Q10. Prove that the angle between the two tangents drawn from an external point to a circle is supplementary to the angle subtended by the line segment joining the points of contact at the centre.

Sol. :

Sol. :

Given:

`PQ` and `PR` are tangents and Circle `C(O, r)`

To Prove:

`angle QOR + angle QPR = 180^circ`

Construction:

Join `OP`

Proof:

The tangent at any point of a circle is perpendicular to the radius through the point of contact.

In `triangle PQO,` `angle PQO = 90^circ`

Acute angles of  right `triangle`

`angle QOP + angle QPO = 90^circ`____(1)

In `triangle ORP,` `angleORP = 90^circ`

Acute angles of  right `triangle`

`angle POR + angle OPR = 90^circ`_____(2)

From equation (1) + (2)

`angle QOP + angle QPO + angle POR + angle OPR = 90^circ + 90^circ`

`angle QOR + angle QPR = 180^circ`

Proved.

Q11. Prove that the parallelogram circumscribing a circle is a rhombus.

Sol. :

Sol. :

Given:

Quadrilateral `ABCD` and Circle touches it at `P, Q, R, S`

Construction:

Join `OA, OB, OC,` and `OD.`

To Prove:

The parallelogram is a rhombus.

Proof:

In quadrilateral `ABCD`

`AB` and `AD` are two tangents and external point `A` to a circle.

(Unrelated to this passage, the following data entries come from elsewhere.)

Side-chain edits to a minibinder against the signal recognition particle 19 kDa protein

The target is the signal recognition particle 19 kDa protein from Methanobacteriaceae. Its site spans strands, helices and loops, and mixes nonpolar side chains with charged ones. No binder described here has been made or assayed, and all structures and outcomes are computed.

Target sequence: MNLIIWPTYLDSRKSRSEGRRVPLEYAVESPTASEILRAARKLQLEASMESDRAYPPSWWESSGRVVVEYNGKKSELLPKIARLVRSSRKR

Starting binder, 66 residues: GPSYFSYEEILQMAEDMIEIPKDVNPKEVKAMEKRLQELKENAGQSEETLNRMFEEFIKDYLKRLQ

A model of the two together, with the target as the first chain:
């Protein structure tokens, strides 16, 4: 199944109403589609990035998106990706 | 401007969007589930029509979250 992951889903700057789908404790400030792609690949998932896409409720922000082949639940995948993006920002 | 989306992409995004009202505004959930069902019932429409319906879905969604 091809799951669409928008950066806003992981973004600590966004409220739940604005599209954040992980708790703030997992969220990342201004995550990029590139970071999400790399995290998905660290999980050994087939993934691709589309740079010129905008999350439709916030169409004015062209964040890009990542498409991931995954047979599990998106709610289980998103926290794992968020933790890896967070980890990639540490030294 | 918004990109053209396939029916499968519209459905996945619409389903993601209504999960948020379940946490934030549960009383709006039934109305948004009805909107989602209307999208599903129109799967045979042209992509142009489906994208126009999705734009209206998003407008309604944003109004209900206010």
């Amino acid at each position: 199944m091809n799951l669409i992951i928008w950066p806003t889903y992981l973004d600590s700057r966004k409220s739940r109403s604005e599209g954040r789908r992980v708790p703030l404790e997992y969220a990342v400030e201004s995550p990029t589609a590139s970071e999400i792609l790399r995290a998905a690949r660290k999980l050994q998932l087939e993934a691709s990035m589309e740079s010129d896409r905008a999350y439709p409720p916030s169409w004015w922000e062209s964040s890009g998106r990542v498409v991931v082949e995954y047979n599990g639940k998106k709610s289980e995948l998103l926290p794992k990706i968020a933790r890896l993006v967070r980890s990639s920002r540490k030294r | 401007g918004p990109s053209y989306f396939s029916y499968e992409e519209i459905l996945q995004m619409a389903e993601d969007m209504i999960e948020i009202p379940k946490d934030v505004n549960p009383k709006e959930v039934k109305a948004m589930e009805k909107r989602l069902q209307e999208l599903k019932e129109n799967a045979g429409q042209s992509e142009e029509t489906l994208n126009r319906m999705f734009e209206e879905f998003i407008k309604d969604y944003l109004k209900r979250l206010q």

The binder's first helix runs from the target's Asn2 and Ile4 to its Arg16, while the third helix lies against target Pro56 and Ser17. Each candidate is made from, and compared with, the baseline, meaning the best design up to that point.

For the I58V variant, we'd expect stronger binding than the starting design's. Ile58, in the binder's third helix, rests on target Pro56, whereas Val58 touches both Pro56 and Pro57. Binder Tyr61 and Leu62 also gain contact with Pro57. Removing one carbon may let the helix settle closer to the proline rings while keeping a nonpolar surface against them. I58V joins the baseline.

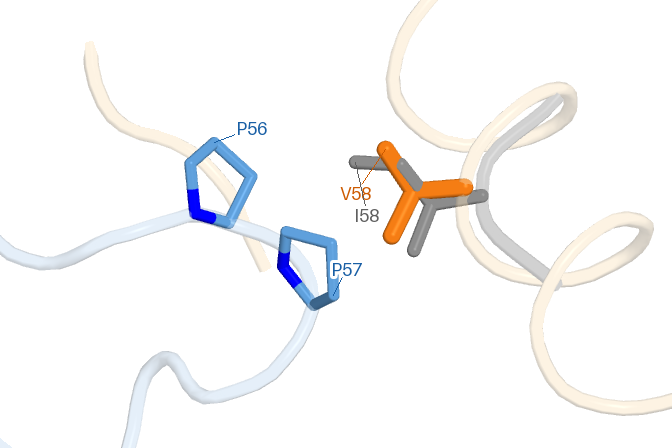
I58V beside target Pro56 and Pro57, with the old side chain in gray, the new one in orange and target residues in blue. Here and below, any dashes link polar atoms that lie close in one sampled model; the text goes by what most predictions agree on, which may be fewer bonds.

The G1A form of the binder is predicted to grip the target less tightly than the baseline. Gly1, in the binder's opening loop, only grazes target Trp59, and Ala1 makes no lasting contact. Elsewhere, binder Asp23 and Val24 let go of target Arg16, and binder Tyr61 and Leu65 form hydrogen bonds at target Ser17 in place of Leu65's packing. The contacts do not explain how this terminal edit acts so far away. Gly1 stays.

`angle BAO = angle DAO = 1/2 angle BAD`_____(1)

`BA` and `BC` are two tangents and external point `B` to a circle

`angle ABO = angle CBO = 1/2 angle ABC`______(2)

From equation (1) + (2) 

`angle ABO + angle ABO = 1/2 angle BAD + 1/2 angle ABC`

`angle ABO + angle ABO = 1/2 (angle BAD + angle ABC)`___(3)

and 

Adjacent angles of parallelogram

`angle BAD + angle ABC = 180^circ` ____(4)

from equation (3) and (4)

` angle BAO + angle ABO = 1/2 times 180^circ`___(5) 

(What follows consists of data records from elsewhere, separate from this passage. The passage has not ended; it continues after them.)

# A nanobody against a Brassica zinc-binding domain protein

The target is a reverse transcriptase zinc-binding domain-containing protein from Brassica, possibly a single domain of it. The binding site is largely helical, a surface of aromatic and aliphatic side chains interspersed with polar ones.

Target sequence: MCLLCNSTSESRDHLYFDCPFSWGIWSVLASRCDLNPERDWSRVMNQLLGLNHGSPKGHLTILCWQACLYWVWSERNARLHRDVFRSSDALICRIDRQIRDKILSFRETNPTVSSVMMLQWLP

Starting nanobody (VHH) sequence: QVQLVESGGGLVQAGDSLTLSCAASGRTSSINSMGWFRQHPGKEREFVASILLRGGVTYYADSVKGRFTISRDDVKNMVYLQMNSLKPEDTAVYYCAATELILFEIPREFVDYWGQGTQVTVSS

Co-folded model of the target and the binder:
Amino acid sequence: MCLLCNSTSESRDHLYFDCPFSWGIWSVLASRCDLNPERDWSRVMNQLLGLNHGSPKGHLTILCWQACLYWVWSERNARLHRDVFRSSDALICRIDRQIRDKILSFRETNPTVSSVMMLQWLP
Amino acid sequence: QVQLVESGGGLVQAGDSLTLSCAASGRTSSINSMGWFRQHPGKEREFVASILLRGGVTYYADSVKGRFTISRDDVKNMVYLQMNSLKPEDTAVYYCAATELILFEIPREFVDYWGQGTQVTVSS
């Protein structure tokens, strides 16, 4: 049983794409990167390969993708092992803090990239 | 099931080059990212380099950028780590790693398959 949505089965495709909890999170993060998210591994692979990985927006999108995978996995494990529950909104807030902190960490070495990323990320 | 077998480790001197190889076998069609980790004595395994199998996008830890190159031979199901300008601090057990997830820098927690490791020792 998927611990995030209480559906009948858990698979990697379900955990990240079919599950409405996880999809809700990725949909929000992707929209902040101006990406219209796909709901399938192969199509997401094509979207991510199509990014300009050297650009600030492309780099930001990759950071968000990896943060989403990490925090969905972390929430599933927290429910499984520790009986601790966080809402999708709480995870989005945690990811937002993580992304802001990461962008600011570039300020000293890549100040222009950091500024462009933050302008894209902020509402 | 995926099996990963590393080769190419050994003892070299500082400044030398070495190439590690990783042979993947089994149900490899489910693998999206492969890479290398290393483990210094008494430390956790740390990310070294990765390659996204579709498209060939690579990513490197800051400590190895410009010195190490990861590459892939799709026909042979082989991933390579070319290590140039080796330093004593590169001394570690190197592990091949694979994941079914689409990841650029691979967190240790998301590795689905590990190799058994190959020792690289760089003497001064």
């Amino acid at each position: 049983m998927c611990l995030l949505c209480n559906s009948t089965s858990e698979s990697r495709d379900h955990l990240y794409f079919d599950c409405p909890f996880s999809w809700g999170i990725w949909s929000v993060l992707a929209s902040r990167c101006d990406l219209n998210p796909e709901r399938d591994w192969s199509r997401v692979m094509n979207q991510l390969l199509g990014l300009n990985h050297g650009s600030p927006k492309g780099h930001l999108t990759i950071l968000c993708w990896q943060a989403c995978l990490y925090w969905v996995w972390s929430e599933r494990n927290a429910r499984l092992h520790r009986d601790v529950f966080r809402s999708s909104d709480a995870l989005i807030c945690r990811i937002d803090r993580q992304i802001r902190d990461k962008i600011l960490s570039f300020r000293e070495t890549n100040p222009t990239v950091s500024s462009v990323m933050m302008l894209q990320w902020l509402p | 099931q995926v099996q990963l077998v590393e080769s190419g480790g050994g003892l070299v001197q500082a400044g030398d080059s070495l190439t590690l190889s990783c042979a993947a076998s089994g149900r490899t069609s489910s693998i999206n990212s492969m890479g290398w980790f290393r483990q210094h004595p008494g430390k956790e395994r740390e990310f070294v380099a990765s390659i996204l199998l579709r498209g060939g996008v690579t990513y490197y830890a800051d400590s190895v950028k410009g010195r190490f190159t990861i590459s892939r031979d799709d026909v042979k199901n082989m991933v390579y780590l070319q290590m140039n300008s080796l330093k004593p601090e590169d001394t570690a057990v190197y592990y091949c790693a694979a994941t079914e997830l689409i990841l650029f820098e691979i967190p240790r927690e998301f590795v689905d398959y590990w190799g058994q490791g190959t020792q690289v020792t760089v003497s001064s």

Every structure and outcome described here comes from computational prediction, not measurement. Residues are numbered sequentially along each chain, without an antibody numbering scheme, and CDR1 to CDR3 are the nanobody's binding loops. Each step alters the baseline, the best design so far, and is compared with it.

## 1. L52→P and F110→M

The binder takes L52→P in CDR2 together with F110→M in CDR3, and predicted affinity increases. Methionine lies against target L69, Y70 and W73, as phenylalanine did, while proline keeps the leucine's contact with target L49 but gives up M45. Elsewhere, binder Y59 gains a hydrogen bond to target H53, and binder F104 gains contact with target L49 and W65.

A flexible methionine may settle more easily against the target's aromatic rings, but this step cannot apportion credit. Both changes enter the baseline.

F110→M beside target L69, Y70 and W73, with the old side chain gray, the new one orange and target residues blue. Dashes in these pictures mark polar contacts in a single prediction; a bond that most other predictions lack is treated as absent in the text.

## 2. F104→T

By angle sum property of `triangle`

`angle BAO + angle ABO + angle AOB = 180^circ`__(6)

Equation (6) - (5)

`angle AOB = 90^circ`

Similarly

`angle BOC = angle COD = angle DOA = 90^circ`

`angle AOB + angle AOD = 180^circ`

`angle AOB + angle BOC = 180^circ`

Diagonal `AC` and `BD` are bisect each other at right angles.

So that

 `ABCD` is rhombus.

Proved.

Q12. A triangle `ABC` is drawn to circumscribe a circle of radius `4 cm` such that the segments `BD` and `DC` into which `BC` is divided by the point of contact `D` are of lengths `8 cm` and `6 cm` respectively (see figure). Find the sides `AB` and `AC`.

Sol. :

Given:

`triangle ABC, C(O, r), OD = 4 cm, CD = 6 cm` and `BD = 8 cm`

To Find:

Side `AB` and `AC`

Solve:

Let `AE = AF = x cm`

`ar(OAB) = 1/2 times AB times OE`

`ar(OAB) = 1/2 times (x + 8) times 4`

`ar(OAB) = (2x + 16) cm^2`

`ar(OBC) = 1/2 times BC times OD`

`ar(OBC) = 1/2 times 14 times 4`

`ar(OBC) = 28 cm^2`

`ar(OCA) = 1/2 times CA times OF`

`ar(OCA) = 1/2 times (x + 6) times 4`

`ar(OCA) = (2x+12) cm^2`

`ar(ABC) = ar(OAB) + ar(OBC) + ar(OCA)`

`ar(ABC) = (2x + 16) + 28 + (2x + 12)`

`ar(ABC) = 4x + 56`

`S = (a+b+c)/2`

`=(14 + x + 6 + x + 8)/2 = (x + 14) cm`

`ar(ABC)`

`= sqrt((x+14)(x+14-14)(x+14-x-6)(x+14-x-8))`

`4(x + 14)= sqrt((x+14)(x)(8)(6))`

`4(x + 14)= sqrt(16(3x^2 + 42x))`

`4(x + 14)= 4sqrt(3x^2 + 42x)`

`x+14 = sqrt(3x^2 +42x)`

`(x + 14)^2 = 3x^2 +42x`

`x^2 +28x +196 =3x^2 +42x`

`2x^2+14x-196 =0`

`x^2+7x-98=0`

`x^2+14x-7x-98=0`

`x(x+14)-7(x+14)=0`

`(x-7)(x+14)=0`

`x =7`

`x= -14` [ It is not possible]

`AB =x+8 =7+8 =15 cm`

`AC =x+6 =7+6 =13 cm`

Answer:

`AB = 15 cm` and `AC = 13 cm`  

Q13. Prove that opposite sides of a quadrilateral circumscribing a circle subtend supplementary angle at the centre of the circle.

Sol. :

Given:

Quadrilateral `ABCD` and Circle touch its point `P, Q, R, S`

To Prove:

`angle DOC + angle AOB =180^circ`

Construction:

Join `DO, AO, OB, OC`

Proof:

The lengths of tangents drawn from an external point to a circle are equal.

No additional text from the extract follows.